Ну что же? Юсуповский желтый
Остался не назван дворец
Да словно резинкой подтертый
Голландии Новой багрец.
Любимая! Сколько упорства,
Обид и зачеркнутых строк,
Отчаянья, противоборства
И гребли, волнам поперек!
Твою ненаглядную руку
Так крепко сжимая в своей,
Я всё отодвинуть разлуку
Пытаюсь, но помню о ней..
И может быть, это сверканье
Листвы, и дворцов, и реки
Возможно лишь в силу страданья
И счастья, ему вопреки!
Посещение
Приятель мой строг,
Необщей печатью отмечен,
И молод, и что ему Блок?
– Ах, маменькин этот сынок?
– Ну, ну, – отвечаю, – полегче.
Вчера я прилег,
Смежил на мгновенье ресницы —
Вломился в мой сонный висок
Обугленный гость, словно рок,
С цветком сумасшедшим в петлице.
Смешался на миг,
Увидев, как я растерялся.
И в свитере снова возник,
И что-то бубнил, и на крик,
Как невская чайка, срывался.
Вздымала Нева
За ним просмоленную барку.
Полдня разгружал он дрова.
На небо взглянул – синева.
Обрадовался, как подарку.
Потом у перил
Стоял, выправляя дыханье.
Я счастлив, что он захватил
Другую эпоху, ходил
За справками и на собранье.
Как будто привык.
Дежурства. Жилплощадь. Зарплата.
Зато – у нас общий язык.
Начну предложенье – он вмиг
Поймет. Продолжать мне не надо.
«Едкий дымок мандариновой корки…»
Едкий дымок мандариновой корки.
Колкий снежок. Деревянные горки.
Всё это видел я тысячу раз.
Что же так туго натянуты нервы?
Сердце колотится, слезы у глаз.
В тысячный – скучно, но в тысяча первый…
Весело вытереть пальцы перчаткой.
Весело с долькой стоять кисло-сладкой.
Всё же на долю досталось и мне
Счастья, и горя, и снега, и смеха.
Годы прошли – не упало в цене.
О, поднялось на ветру, вроде меха!
«Себе бессмертье представляя…»
Себе бессмертье представляя,
Я должен был пожать плечом:
Мне эта версия благая
Не говорила ни о чем.
Как вдруг одно соображенье
Блеснуло ярче остальных:
Что, если вечность – расширенье
Всех мимолетностей земных?
Допустим, ты смотрел на вилку,
Не видя собственной руки,
Двух слив, упавших за бутылку,
И раскрасневшейся щеки.
Теперь ты сможешь на досуге
Увидеть вдруг со всех сторон
Накрытый стол, лицо подруги,
Окно, деревья, небосклон.
«Быть нелюбимым!
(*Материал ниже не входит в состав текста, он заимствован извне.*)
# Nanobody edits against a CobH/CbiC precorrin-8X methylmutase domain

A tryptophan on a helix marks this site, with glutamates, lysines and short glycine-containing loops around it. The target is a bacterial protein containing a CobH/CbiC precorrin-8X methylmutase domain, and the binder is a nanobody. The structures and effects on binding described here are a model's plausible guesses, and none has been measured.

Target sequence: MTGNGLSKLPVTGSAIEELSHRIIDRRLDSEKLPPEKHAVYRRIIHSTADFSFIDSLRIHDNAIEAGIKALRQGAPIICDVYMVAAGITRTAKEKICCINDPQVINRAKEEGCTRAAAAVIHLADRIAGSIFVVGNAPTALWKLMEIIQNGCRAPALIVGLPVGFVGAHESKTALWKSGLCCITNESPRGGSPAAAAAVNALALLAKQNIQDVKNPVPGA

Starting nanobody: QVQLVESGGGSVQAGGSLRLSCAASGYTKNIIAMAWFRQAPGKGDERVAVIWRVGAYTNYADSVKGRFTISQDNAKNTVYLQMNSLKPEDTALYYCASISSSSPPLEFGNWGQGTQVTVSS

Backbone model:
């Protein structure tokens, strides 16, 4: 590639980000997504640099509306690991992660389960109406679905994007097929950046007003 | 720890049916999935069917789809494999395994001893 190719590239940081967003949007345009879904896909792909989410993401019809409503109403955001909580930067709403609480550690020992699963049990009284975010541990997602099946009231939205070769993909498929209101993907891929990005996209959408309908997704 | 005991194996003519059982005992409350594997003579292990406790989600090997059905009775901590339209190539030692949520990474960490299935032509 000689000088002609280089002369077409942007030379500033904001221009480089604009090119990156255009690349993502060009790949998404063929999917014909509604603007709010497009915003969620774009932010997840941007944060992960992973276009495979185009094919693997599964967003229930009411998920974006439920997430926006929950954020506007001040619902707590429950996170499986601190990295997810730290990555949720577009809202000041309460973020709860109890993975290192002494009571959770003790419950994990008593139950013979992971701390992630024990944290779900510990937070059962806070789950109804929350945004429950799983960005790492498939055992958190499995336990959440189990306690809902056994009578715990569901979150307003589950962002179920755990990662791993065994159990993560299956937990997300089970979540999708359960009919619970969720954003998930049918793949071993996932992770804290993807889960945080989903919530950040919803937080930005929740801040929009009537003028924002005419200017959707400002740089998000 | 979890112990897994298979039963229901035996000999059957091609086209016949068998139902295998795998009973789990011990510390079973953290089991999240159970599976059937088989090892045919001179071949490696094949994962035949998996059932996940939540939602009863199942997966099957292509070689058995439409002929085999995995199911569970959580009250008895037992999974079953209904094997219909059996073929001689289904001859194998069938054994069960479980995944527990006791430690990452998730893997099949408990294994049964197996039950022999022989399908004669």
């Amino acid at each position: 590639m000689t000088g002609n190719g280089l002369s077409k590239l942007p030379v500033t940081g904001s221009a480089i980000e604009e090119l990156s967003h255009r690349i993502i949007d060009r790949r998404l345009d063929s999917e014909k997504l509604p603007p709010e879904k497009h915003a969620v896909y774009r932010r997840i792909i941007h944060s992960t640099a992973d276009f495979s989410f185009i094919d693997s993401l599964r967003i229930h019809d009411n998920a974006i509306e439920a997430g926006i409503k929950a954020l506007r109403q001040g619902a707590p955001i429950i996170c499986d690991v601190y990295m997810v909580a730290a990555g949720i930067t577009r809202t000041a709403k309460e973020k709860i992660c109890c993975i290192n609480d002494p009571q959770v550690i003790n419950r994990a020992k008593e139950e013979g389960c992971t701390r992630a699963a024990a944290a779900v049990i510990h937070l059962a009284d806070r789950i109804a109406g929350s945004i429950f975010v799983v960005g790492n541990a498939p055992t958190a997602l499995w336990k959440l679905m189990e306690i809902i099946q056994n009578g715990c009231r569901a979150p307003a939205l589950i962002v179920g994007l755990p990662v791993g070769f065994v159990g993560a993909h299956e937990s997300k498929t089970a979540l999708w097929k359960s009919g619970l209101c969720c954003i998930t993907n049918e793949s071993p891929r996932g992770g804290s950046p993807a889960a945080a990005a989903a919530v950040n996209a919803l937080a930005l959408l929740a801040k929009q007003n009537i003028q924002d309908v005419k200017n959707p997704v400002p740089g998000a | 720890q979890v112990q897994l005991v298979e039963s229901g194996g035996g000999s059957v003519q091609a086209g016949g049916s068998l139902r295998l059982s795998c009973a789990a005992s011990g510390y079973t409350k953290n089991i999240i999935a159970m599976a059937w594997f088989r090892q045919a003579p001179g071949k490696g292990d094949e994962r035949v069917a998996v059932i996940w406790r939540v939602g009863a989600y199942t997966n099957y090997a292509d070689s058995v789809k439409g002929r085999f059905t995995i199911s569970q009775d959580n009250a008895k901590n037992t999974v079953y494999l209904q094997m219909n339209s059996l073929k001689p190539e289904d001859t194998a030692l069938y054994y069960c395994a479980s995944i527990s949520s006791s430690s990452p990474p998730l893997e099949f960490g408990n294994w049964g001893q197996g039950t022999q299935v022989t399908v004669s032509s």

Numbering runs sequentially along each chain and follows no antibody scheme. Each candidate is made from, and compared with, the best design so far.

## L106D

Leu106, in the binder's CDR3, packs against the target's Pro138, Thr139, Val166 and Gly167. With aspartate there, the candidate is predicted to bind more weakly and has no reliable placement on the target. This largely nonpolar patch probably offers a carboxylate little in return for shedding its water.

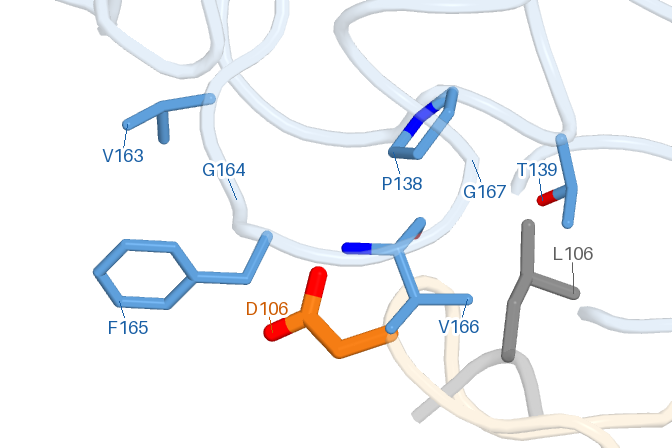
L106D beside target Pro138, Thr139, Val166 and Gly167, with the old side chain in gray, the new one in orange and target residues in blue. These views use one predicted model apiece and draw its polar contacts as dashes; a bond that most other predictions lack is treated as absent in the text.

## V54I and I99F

Боже мой!…»
Быть нелюбимым! Боже мой!
Какое счастье быть несчастным!
Идти под дождиком домой
С лицом потерянным и красным.
Какая мука, благодать
Сидеть с закушенной губою,
Раз десять на день умирать
И говорить с самим собою.
Какая жизнь – сходить с ума!
Как тень, по комнате шататься!
Какое счастье – ждать письма
По месяцам – и не дождаться.
Кто нам сказал, что мир у ног
Лежит в слезах, на всё согласен?
Он равнодушен и жесток.
Зато воистину прекрасен.
Что с горем делать мне моим?
Спи, с головой в ночи укройся.
Когда б я не был счастлив им,
Я б разлюбил тебя, не бойся!
«Как люблю я полубред…»
Как люблю я полубред
Книг, стареющих во мраке,
Те страницы, что на свет —
Словно денежные знаки.
И поэтов тех люблю,
Что плывут в поля иные,
Словно блики по стеблю
Или знаки водяные.
Блеск бумаги желт и мглист.
Как лошадка, скачет строчка.
Всё разнять стремишься лист,
Словно слиплось три листочка.
Словно там-то, среди трех,
Второпях пропущен нами,
Самый тихий спрятан вздох,
Самый легкий взмах руками.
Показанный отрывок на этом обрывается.